When will a halogen displace a halide from solution?
if the halide is below it in the periodic table
- add Cl2 (aq) (colourless)- no reaction in KCl (colourless) water l forms orange solution (Br2) in KBr (colourless) water l forms brown solution in KI (colourless water)
- add Br2 (aq) (orange)- no reaction in KCl (colourless) water l no reaction in KBr (colourless) water l forms brown solution in KI (colourless water)
- add l2 (aq) (brown)- no reaction in KCl (colourless) water no reaction in KBr (colourless) water l no reaction in KBr (colourless) water l no reaction in KI (colourless) water
What happens when you mix cold, dilute, aqueous sodium hydroxide with chlorine gas?
- makes sodium chlorate (I) solution NaClO(aq)
- bleach
What is disproportionation and an example?
A reaction where the same element is both reduced and oxidised
e.g. Chlorine and water:
Cl2 + H2O 🡪 2H+ + ClO- + Cl-
Chlorate ions, ClO- , kill bacteria so chlorine is added to water to make it safe.
Why is chlorine water added to water (benefits and disadvantages)?

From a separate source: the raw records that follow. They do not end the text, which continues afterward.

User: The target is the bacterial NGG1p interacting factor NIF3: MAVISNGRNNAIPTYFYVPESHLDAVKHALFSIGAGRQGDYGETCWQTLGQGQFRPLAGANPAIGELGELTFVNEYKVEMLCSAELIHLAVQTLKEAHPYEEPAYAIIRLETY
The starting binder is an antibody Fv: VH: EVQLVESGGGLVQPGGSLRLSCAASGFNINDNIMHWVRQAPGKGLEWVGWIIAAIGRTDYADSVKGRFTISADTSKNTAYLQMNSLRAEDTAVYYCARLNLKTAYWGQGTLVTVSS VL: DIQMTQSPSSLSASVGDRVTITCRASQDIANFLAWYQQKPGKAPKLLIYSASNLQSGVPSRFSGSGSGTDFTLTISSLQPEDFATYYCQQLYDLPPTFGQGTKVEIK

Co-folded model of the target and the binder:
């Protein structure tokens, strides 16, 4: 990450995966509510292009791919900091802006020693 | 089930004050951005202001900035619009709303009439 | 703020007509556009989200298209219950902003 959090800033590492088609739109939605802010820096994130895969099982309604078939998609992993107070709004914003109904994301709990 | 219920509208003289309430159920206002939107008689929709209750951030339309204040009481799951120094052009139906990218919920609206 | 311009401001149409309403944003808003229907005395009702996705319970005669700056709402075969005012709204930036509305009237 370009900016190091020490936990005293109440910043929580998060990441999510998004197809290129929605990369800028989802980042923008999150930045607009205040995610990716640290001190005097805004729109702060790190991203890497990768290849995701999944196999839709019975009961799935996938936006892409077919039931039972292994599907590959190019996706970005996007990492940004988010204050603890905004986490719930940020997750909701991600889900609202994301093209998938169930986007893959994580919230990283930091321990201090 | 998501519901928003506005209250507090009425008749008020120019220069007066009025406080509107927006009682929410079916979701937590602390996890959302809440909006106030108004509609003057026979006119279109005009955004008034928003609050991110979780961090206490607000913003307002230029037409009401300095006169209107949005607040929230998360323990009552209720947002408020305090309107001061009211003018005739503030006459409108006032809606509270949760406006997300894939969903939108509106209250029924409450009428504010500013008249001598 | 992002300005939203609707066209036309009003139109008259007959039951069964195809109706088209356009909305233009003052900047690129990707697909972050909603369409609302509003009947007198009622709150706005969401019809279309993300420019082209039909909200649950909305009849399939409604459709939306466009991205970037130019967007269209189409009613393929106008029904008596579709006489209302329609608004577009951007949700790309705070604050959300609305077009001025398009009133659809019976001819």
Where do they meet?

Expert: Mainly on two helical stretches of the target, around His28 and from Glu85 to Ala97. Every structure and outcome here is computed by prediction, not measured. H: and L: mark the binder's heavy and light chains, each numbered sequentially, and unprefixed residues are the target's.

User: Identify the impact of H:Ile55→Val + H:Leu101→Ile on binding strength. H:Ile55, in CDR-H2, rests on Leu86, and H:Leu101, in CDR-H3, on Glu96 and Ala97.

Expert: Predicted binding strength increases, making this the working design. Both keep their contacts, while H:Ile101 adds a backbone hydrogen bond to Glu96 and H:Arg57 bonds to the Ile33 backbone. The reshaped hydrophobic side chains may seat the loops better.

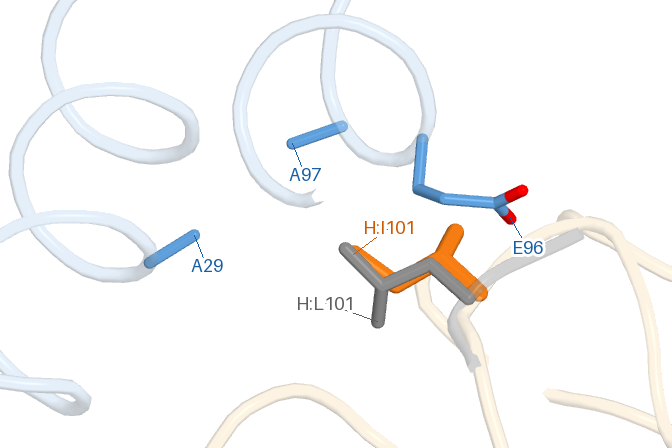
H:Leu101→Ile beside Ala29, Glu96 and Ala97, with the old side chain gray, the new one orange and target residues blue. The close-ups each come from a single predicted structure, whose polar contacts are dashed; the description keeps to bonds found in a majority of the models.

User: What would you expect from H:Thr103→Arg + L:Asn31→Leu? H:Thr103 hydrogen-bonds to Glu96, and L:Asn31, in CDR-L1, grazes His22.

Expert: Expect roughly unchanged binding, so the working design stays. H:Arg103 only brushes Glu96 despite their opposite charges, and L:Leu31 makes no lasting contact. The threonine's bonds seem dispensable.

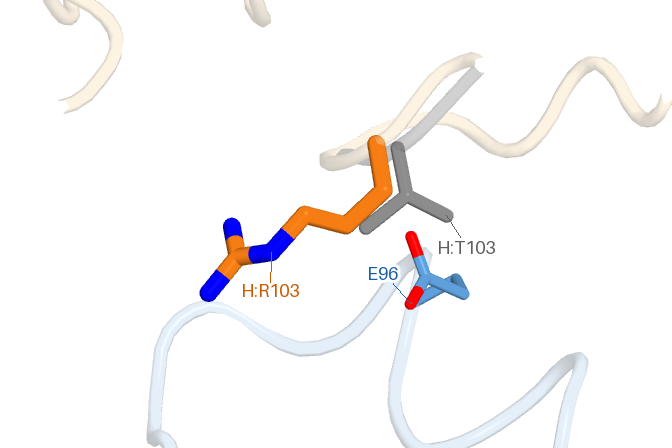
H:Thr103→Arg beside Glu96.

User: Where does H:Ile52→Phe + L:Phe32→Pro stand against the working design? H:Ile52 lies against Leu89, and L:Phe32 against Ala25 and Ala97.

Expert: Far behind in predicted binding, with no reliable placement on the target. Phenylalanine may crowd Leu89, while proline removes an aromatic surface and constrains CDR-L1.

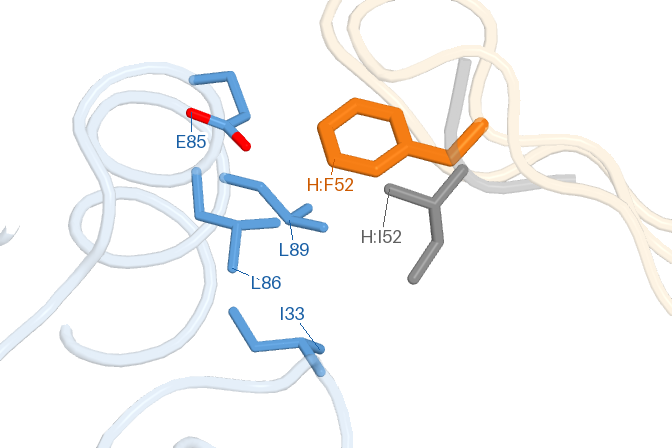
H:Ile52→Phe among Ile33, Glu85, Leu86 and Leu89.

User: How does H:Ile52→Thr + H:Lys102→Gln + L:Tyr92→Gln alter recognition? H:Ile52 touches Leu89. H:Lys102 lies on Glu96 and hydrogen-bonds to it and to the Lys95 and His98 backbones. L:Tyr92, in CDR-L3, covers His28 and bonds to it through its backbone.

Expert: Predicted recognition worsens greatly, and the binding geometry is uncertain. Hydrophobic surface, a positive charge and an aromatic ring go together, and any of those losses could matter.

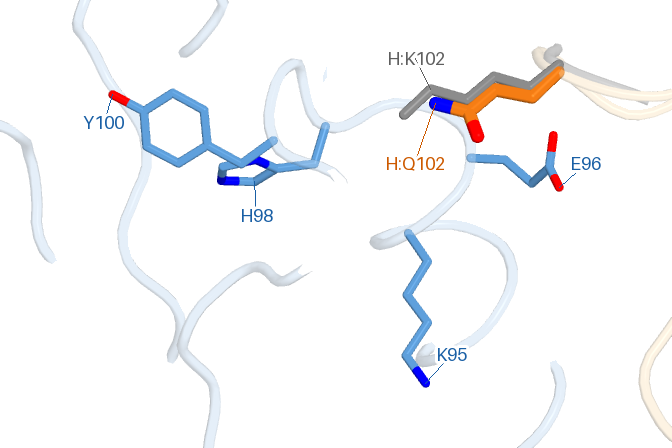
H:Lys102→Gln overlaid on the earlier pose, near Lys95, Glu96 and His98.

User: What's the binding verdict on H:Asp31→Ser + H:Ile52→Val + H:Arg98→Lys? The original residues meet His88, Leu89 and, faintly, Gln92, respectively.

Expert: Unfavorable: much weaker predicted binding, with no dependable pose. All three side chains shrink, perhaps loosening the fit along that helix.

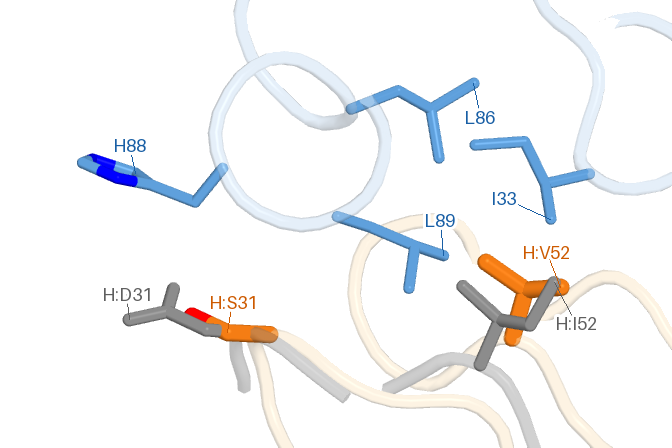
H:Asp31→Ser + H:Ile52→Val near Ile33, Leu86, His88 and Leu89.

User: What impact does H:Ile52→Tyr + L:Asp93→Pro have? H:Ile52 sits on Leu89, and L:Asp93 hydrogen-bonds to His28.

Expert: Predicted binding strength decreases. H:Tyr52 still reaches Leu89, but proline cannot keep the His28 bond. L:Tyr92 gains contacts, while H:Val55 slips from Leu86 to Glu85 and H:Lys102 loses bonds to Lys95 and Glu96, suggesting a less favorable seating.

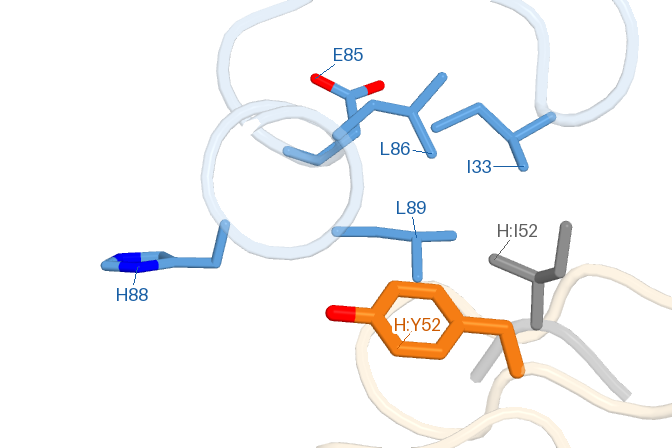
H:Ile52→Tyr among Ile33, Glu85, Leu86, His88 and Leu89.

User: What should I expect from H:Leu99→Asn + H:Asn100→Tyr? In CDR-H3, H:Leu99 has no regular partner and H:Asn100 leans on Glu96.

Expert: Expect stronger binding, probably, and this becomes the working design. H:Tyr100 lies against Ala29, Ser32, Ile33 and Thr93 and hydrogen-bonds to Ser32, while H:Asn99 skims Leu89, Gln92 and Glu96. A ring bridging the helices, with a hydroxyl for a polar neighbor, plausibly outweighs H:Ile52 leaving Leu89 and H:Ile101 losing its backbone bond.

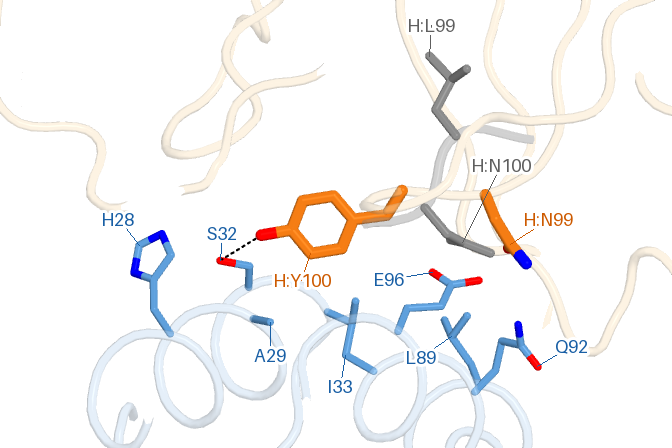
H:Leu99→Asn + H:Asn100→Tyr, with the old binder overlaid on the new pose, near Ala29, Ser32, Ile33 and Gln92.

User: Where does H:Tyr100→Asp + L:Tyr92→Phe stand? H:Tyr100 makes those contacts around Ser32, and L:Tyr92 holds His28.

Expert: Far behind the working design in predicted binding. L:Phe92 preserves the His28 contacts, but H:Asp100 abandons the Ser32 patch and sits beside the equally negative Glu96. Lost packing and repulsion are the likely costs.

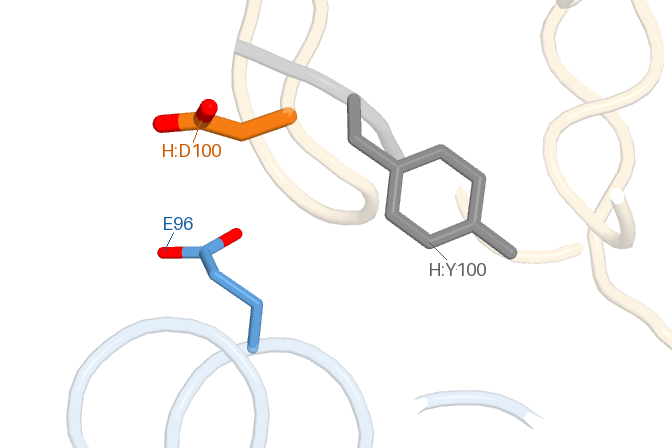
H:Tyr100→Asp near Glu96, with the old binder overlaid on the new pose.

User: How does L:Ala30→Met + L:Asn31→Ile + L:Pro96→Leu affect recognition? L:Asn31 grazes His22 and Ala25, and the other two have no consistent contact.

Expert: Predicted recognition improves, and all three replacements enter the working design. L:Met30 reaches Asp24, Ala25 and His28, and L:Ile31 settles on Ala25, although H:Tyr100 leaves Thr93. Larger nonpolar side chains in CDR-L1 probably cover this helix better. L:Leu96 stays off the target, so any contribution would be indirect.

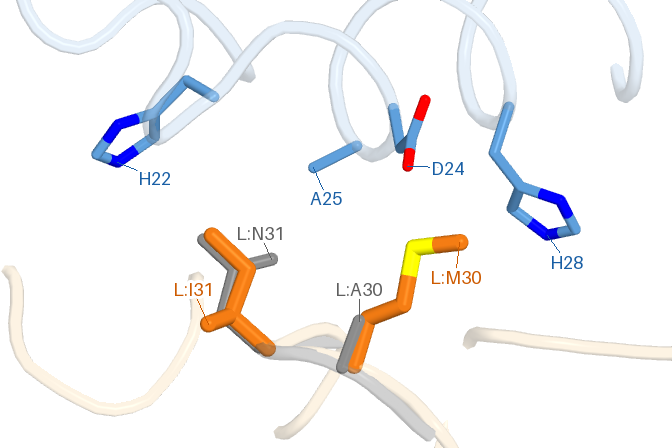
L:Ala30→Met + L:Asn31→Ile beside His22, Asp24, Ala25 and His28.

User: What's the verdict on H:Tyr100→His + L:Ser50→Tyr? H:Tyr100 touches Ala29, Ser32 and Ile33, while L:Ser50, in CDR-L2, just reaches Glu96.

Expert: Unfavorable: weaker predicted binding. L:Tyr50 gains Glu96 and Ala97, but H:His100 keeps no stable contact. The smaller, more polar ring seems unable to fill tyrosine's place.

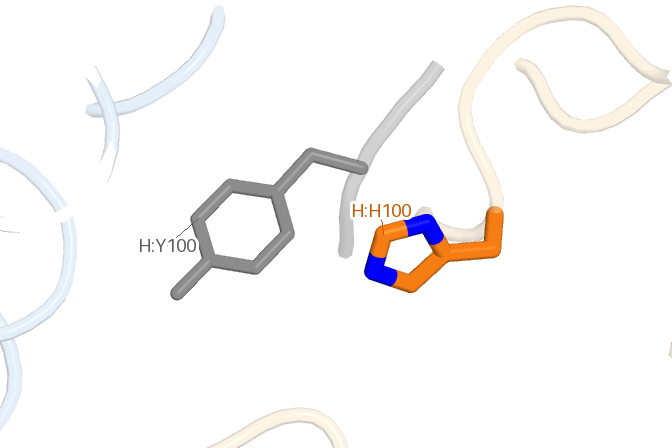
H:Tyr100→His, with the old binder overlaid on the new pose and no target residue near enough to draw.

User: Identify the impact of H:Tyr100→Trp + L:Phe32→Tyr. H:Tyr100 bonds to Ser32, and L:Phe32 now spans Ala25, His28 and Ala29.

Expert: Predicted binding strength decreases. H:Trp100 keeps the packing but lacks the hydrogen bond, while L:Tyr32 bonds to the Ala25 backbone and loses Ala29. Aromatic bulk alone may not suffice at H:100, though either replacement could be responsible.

chlorate (I) ions kill bacteria so adding chlorine to water can make it safe to drink or swim in
advantages:
- kills disease-causing microorganisms
- some chlorine persists in water, preventing reinfection down the supply
- prevent algae growth eliminating bad tastes, smells and discolouration caused by organic compounds
disadvantages:
- irritates the respiratory system
- liquid chlorine causes chemical burns
- any organic compounds in water can form chlorinated
hydrocarbons which are carcinogenic
however, cancer risk small compare to untreated water (e.g. cholera)

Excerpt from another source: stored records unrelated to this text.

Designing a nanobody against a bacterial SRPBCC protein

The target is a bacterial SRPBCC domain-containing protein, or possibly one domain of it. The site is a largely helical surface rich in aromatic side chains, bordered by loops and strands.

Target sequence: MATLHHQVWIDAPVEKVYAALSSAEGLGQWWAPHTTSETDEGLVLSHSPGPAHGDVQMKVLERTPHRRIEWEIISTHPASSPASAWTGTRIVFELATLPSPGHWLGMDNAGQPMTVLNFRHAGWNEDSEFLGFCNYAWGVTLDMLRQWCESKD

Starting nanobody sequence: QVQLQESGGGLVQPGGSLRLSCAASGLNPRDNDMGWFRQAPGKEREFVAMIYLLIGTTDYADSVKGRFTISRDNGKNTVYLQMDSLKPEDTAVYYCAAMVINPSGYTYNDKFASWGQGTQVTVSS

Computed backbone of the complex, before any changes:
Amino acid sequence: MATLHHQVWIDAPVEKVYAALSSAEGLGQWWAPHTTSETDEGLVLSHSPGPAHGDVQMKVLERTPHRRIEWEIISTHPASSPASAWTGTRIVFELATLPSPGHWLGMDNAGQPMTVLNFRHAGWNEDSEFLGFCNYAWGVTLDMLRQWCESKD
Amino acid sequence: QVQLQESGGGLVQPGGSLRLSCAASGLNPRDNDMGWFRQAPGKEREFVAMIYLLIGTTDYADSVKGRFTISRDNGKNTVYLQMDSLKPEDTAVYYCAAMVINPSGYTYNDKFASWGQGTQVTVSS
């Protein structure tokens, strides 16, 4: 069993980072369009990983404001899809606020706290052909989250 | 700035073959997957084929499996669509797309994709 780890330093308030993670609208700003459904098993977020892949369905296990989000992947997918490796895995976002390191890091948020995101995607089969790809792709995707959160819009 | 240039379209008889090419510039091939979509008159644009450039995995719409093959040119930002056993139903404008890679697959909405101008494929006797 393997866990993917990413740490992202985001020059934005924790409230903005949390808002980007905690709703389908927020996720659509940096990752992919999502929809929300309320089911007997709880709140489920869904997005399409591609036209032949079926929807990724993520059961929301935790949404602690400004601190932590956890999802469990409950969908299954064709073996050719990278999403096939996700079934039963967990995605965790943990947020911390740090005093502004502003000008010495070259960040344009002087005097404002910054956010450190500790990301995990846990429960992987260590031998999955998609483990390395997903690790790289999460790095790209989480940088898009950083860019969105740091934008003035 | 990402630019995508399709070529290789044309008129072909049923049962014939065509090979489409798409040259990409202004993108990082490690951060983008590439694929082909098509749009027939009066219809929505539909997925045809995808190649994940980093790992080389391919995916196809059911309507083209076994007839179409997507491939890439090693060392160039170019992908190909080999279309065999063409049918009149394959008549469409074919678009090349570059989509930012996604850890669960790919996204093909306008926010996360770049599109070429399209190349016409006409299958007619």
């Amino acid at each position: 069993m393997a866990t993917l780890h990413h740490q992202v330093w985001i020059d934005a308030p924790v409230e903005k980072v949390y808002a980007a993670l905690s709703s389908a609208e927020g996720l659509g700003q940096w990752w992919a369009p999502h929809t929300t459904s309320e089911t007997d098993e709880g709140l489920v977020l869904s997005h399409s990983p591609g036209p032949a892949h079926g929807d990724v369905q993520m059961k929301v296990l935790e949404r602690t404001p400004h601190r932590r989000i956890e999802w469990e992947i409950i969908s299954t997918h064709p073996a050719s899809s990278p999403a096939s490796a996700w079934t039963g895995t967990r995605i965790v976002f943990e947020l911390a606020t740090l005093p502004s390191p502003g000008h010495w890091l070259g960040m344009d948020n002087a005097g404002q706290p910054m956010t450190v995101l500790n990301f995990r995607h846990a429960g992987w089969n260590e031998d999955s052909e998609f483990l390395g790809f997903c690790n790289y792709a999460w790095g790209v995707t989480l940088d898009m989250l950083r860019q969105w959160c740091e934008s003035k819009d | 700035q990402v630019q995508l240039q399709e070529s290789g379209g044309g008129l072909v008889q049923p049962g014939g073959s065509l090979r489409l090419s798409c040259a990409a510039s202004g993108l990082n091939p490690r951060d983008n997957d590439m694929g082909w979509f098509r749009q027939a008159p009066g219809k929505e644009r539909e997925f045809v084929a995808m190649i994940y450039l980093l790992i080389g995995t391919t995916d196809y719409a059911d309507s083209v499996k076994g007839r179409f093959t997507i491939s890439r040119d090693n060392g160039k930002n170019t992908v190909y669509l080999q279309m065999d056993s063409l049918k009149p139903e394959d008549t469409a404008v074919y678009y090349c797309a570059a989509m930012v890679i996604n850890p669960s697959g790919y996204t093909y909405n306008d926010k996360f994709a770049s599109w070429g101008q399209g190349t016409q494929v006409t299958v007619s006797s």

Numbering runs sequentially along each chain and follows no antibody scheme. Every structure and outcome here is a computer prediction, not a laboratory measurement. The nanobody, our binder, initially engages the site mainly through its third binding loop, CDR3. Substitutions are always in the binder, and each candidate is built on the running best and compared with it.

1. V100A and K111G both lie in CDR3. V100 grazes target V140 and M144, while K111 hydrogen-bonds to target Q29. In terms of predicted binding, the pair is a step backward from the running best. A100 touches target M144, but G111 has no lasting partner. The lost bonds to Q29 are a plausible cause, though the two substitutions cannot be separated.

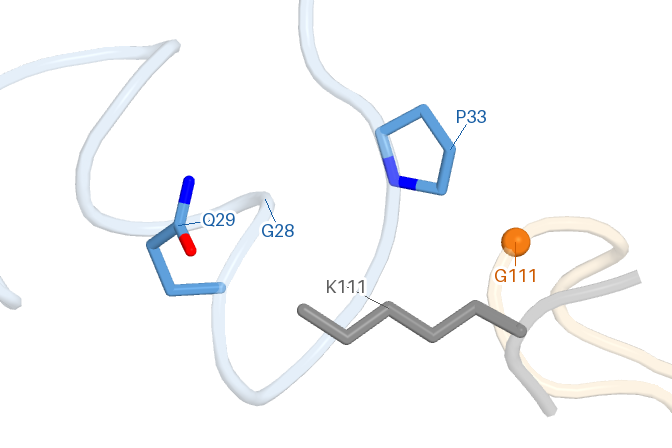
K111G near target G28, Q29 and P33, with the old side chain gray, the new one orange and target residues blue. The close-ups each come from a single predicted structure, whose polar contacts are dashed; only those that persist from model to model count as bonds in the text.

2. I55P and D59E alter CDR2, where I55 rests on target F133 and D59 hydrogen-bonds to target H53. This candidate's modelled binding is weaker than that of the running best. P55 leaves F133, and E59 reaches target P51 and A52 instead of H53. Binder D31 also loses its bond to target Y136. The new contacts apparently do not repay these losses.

How do you test for Halides?
- Halogens (group 7) can be tested for using silver nitrate solution with nitric acid.
- Ag + (aq) + X-(aq) 🡪 AgX(s)
- Silver Flouride- no precipitate
- Silver Chloride- white precipitate (forms slowest l most soluble in NH3 (dilute))
- Silver Bromide- cream preciptate (2nd most soluble in NH3 (concentrated))
- Silver Iodide- yellow precipitate (forms fastest l least soluble in NH3 (dilute)))
What is the reducing power of the halides?
- The reducing power of a species is related to the reactivity.
- Reducing power increases across the group
- As reduction is gain of electrons, the reducing power of a species is how easily it can reduce (add electrons to) another species.
- The reducing power of the halides increases down the group as they are more easily able to lose electrons to another species and reduce them.
NaF or NaCl
What occurs in the reaction of the halides with sulphuric acid?
NaF(s) + H2SO4(aq) 🡪 NaHSO4(s) + HF(g)
NaCl(s) + H2SO4(aq) 🡪 NaHSO4(s) + HCl(g)
- Misty fumes will be seen.
- HF and HCl not strong enough reducing agents so reaction stops there.
NaBr
What occurs in the reaction of the halides with sulphuric acid?
NaBr(s) + H2SO4(aq) 🡪 NaHSO4(s) + HBr(g)
2HBr(g) + H2SO4(aq) 🡪2H2O(l) + Br2(g) + SO2(g)
- Misty fumes will be seen.
- HBr is a stronger reducing agent so reacts in a redox reaction.